Wearing a yellow-and-blue outfit, canary yellow sunglasses and a
military beret, he sits in a popular Lagos bar discussing the highlife
music that was born in Ghana in the early 1900s and reached its peak in
the region in the 1950s and early 1960s.
Highlife features quick, repetitive rhythms driven by electric
guitar and wind instruments played beneath a sometimes melancholic
chant that typically satirises modern life.
In highlife’s golden era, Fatai was a nationally celebrated
performer along with Fela Kuti, the legendary afrobeat musician who
also boldly campaigned against Nigeria’s military dictators.
Although the rise of hip-hop has radically changed the music scene
in Africa’s most populous nation, Fatai is trying to ensure that
highlife does not disappear completely.
“We are reviving and reforming highlife,” he told AFP outside his modest Lagos apartment. “Highlife makes people happy.”
The beat’s new guardians have also started to emerge.
Chijioke Enebechi, a saxophone player and front man of the Highlife Africa Heritage band sees Fatai as “a kind of inspiration.”
“Despite his age, he’s still playing, and… he advises us to make sure that we don’t let this music die off,” he said.
Fatai is unimpressed at the surging popularity of hip-hop in Nigeria
and questions the musical credentials of the genre’s artists.
“Hip-hop… has its own time, when this time will pass, everything
will close up, but highlife will be there, because highlife is the root
of the music that we have in Nigeria today,” he said.
“If you want to know a good musician, a good musician should know
how to play any instrument,” betraying a slight irritation with hip-hop
artists he accused of sometimes being “lazy” and simply seeking “easy
money.”
Sitting in the shade of an acacia tree, — this time sporting a
leopard print hat and sky blue pants with matching embroidered shirt,
plus white plastic sunglasses — he seemed ready to chat endlessly about
his love of music, life… and women.
“I love women,” he said with a mischievous smile. “They are important to music. There is no music if there is no woman.”

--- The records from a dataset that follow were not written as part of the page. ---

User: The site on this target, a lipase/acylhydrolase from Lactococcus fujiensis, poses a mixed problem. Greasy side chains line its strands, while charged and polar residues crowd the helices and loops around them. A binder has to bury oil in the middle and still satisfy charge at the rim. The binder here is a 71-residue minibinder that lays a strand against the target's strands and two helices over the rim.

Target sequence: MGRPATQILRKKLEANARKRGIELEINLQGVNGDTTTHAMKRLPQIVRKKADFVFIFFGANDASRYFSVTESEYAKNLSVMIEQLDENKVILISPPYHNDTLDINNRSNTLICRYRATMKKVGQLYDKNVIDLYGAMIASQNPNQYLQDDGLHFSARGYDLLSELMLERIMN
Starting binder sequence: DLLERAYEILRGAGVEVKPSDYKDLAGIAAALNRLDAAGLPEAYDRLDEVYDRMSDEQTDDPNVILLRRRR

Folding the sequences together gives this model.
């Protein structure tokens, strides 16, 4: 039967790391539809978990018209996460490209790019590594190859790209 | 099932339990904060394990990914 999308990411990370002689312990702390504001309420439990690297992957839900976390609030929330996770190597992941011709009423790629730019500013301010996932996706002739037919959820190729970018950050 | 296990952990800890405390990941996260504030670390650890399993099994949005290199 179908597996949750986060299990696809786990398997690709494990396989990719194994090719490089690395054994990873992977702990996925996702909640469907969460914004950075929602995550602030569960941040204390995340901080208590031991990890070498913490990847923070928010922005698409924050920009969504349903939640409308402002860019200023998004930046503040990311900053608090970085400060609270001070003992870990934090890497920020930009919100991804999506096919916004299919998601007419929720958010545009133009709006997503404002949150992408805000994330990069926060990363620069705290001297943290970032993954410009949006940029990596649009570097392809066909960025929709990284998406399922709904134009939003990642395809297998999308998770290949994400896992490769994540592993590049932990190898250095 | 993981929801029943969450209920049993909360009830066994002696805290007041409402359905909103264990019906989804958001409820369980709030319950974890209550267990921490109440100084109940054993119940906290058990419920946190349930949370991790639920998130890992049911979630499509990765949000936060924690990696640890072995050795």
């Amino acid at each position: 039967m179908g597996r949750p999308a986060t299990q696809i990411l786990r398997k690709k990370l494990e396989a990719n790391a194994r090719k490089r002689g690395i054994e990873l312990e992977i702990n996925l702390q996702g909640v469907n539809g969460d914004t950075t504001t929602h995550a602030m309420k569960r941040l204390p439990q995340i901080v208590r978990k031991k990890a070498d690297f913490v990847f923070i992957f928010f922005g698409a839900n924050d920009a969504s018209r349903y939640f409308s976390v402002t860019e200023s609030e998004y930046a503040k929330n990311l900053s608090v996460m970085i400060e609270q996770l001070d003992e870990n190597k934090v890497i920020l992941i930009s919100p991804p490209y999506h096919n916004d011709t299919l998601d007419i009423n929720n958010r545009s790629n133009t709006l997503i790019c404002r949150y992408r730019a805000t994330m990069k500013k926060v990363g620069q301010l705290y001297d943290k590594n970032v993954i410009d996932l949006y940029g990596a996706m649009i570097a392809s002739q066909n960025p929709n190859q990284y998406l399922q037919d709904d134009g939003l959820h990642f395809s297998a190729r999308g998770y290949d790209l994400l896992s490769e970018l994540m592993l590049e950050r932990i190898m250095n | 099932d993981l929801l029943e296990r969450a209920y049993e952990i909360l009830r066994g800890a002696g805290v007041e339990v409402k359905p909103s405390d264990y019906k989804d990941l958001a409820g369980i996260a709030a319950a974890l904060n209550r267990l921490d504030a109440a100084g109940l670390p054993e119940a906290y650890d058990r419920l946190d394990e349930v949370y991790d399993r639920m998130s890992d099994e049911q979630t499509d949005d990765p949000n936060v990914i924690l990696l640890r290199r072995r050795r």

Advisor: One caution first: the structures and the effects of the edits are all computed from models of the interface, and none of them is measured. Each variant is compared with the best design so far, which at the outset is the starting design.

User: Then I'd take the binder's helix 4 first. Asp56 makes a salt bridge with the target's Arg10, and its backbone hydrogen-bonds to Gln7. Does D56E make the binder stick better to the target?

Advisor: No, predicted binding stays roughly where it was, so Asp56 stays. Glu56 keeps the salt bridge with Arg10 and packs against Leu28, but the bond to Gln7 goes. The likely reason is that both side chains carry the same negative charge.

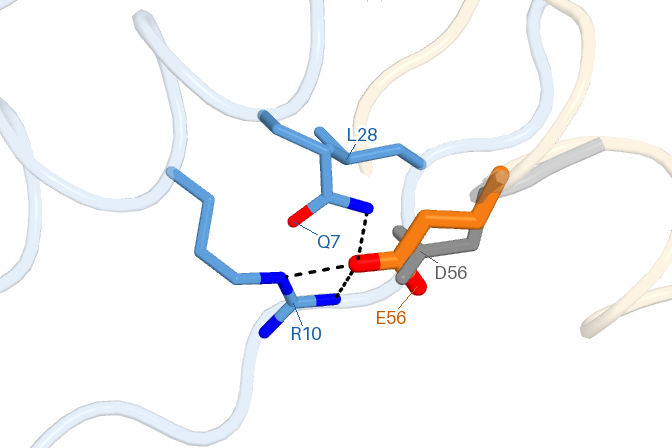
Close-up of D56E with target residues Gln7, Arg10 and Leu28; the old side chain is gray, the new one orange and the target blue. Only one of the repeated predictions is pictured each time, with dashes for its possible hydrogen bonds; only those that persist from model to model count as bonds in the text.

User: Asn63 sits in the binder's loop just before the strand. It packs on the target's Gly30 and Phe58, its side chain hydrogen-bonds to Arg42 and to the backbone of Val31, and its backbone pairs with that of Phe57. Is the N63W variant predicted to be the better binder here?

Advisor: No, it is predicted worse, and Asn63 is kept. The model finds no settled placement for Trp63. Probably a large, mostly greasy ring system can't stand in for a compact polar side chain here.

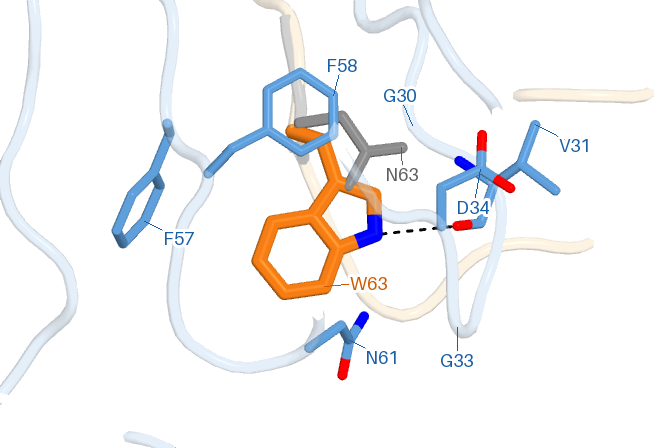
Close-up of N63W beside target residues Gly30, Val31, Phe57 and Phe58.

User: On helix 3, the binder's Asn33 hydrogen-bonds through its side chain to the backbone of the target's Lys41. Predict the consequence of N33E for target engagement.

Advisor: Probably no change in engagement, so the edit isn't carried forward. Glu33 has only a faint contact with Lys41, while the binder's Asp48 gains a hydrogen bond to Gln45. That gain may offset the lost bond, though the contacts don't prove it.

He is the father of 15 children. The youngest, not yet two years
old, was born he says of an “adventure” on the sidelines of a concert
in Germany.
While Fatai claims he is 85, the date of birth printed on the sleeve
of one of his albums puts him at 83. Regardless of the exact figure,
the salt-and-pepper goateed artist seems unbothered by his advancing
years.
Money, or his lack of it, is a more pressing worry.
With his talent ignored and his fame forgotten, he lived in poverty
from the 1970s until luck smiled on him in the late 1990s. Nigeria’s
Jazzhole Records released the album “Fatai Rolling Dollar Returns” and
the German Goethe Institute funded a concert — marking his grand return
from the musical wilderness.
That reignited his passion for music, and now he is working on a new album.

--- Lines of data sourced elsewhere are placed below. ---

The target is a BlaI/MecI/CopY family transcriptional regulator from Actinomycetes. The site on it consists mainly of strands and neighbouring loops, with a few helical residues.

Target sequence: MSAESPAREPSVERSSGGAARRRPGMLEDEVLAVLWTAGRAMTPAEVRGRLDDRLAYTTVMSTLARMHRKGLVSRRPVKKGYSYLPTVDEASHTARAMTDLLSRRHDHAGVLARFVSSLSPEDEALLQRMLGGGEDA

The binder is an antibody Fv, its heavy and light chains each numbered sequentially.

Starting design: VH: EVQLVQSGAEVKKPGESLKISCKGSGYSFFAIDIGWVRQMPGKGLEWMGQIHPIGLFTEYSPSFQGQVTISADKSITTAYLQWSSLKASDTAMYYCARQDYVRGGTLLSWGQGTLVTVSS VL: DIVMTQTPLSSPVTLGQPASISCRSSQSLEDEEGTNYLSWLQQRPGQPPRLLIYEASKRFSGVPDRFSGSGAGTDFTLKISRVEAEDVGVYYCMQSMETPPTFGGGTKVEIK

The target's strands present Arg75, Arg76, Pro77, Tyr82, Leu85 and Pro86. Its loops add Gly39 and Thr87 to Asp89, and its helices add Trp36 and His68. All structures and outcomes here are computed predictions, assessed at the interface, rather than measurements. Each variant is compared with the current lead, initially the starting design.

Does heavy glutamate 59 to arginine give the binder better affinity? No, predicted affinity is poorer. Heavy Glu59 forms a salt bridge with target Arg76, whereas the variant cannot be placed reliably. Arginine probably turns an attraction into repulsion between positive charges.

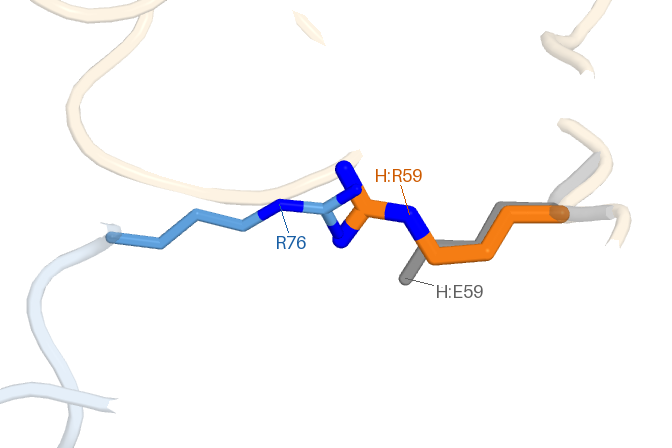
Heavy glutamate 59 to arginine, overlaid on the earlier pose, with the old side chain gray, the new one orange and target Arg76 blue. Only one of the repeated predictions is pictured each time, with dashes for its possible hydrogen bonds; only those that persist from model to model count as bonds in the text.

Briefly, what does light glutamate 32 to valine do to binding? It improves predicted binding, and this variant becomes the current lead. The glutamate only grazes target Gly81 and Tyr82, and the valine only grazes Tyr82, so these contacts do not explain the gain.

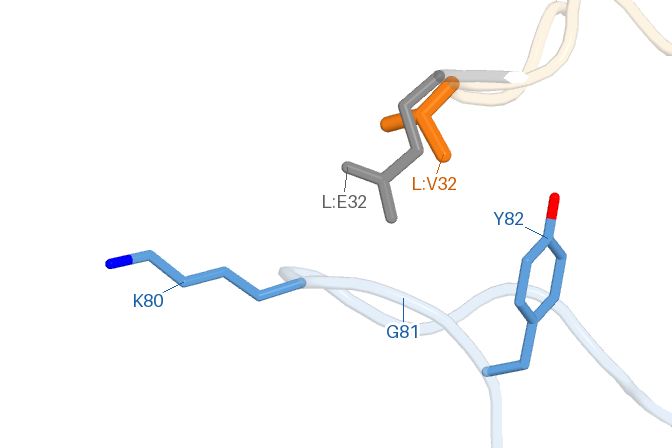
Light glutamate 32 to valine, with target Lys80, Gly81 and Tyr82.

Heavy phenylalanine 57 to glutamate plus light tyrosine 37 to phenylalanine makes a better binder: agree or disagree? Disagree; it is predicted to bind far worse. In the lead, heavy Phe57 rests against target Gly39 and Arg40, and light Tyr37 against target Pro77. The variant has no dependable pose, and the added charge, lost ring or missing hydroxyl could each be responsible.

He hopes to set up a music school for young artists with no opportunity to develop their talents.
“They are roaming about the streets…. They leave university, they have no jobs but they have the talent to play music,” he said.
He has appealed to the government to back his plans so that “my name will not perish.
“I have no job than music in my life. If I stop what can I eat? But
God knows what will happen to me when I become very old, because I am
not very old now, I am still young,” he declares.